At the same time I felt a strange itching, burning feeling on my back. Smash felt behind her. Robbie started scratching his own back and Maudie peered over her shoulder, startled. 

“ What is it? said Smash. “What is happening?”


The strange feeling grew stronger so that my shoulder blades pricked fiercely, as if they were being pushed right through my skin. I could actually feel them poking through the thin material of my T-shirt. I twisted round worriedly, and felt something sharp and then soft, like a feather sticking out of a pillow. A feather!

“Oh goodness, I think we are growing wings!” I gasped.

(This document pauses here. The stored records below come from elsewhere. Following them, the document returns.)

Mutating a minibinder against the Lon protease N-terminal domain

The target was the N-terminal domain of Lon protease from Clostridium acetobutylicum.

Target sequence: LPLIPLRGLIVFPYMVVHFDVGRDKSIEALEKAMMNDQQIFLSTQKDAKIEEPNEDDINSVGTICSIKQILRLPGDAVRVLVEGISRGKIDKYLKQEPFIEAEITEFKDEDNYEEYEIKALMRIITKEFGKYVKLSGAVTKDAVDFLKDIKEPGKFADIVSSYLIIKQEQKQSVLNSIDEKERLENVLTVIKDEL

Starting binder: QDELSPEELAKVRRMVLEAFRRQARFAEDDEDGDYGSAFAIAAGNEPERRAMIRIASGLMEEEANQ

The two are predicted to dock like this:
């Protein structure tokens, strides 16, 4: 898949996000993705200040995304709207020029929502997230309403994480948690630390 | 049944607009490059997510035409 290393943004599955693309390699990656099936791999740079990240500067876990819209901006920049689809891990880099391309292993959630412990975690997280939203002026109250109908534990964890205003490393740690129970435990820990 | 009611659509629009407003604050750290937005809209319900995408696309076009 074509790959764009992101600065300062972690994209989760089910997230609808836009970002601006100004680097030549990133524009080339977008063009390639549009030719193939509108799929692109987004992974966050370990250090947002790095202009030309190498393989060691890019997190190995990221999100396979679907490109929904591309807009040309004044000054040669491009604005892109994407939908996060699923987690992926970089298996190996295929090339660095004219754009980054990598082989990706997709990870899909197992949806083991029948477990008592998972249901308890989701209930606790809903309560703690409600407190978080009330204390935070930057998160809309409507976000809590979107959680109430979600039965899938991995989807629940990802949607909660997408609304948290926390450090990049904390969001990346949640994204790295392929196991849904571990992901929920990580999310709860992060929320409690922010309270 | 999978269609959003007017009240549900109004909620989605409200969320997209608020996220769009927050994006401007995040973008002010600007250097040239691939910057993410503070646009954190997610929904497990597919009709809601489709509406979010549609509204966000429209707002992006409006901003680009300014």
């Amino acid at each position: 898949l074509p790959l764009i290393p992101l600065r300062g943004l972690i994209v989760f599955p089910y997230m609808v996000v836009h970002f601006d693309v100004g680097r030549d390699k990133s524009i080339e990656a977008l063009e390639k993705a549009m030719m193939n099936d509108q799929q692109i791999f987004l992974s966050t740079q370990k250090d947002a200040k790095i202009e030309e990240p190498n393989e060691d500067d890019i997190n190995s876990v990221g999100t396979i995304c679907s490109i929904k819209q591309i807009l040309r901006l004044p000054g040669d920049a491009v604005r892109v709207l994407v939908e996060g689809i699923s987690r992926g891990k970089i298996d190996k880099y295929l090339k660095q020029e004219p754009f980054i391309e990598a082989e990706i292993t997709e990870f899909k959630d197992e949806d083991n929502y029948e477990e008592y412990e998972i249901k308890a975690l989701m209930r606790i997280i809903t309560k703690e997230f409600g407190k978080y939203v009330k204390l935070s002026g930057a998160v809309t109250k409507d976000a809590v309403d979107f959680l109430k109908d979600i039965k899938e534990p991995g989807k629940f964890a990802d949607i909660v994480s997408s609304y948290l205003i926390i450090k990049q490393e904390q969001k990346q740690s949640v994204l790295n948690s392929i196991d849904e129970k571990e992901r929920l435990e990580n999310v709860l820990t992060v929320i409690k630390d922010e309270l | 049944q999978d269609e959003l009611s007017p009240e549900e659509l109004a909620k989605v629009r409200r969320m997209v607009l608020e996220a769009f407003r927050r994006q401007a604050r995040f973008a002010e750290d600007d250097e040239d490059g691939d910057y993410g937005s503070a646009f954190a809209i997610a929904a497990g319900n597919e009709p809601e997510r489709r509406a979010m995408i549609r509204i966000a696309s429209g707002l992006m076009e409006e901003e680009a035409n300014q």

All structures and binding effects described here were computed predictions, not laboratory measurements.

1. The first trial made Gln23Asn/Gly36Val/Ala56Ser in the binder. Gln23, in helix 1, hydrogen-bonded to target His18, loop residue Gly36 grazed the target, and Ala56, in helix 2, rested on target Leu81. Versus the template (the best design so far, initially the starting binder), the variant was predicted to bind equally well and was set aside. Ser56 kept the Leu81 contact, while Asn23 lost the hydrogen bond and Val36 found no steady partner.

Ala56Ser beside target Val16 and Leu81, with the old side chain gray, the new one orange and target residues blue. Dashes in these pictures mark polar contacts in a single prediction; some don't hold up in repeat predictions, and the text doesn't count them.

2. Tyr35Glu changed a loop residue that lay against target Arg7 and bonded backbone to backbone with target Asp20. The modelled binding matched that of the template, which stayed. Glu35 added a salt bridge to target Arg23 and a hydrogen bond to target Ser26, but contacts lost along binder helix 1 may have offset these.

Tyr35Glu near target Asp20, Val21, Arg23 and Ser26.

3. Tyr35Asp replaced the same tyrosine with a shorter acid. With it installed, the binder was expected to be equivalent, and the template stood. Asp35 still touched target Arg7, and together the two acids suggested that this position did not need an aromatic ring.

There were two points protruding through my T-shirt now, and once they were free they pushed harder, growing with amazing speed. At first they were tightly rolled up like furled umbrellas, but as they grew, I experienced a dragging aching feeling that made me brace my shoulders, and all at once the long, dark, pointy wings opened wide. I flapped them in the air, creating gusts of wind all around me. I craned my neck in awe of my feathery new wings. They were a beautiful soft blue, shading to navy at the tips. ( pp 251-252)

Wilson makes me feel those wings growing. It is her capacity to make me imagine what it is like to grow wings and what it is like to be caught up in the emotional complexity of many modern day families, that makes her writing worthwhile. So what that the plot is borrowed!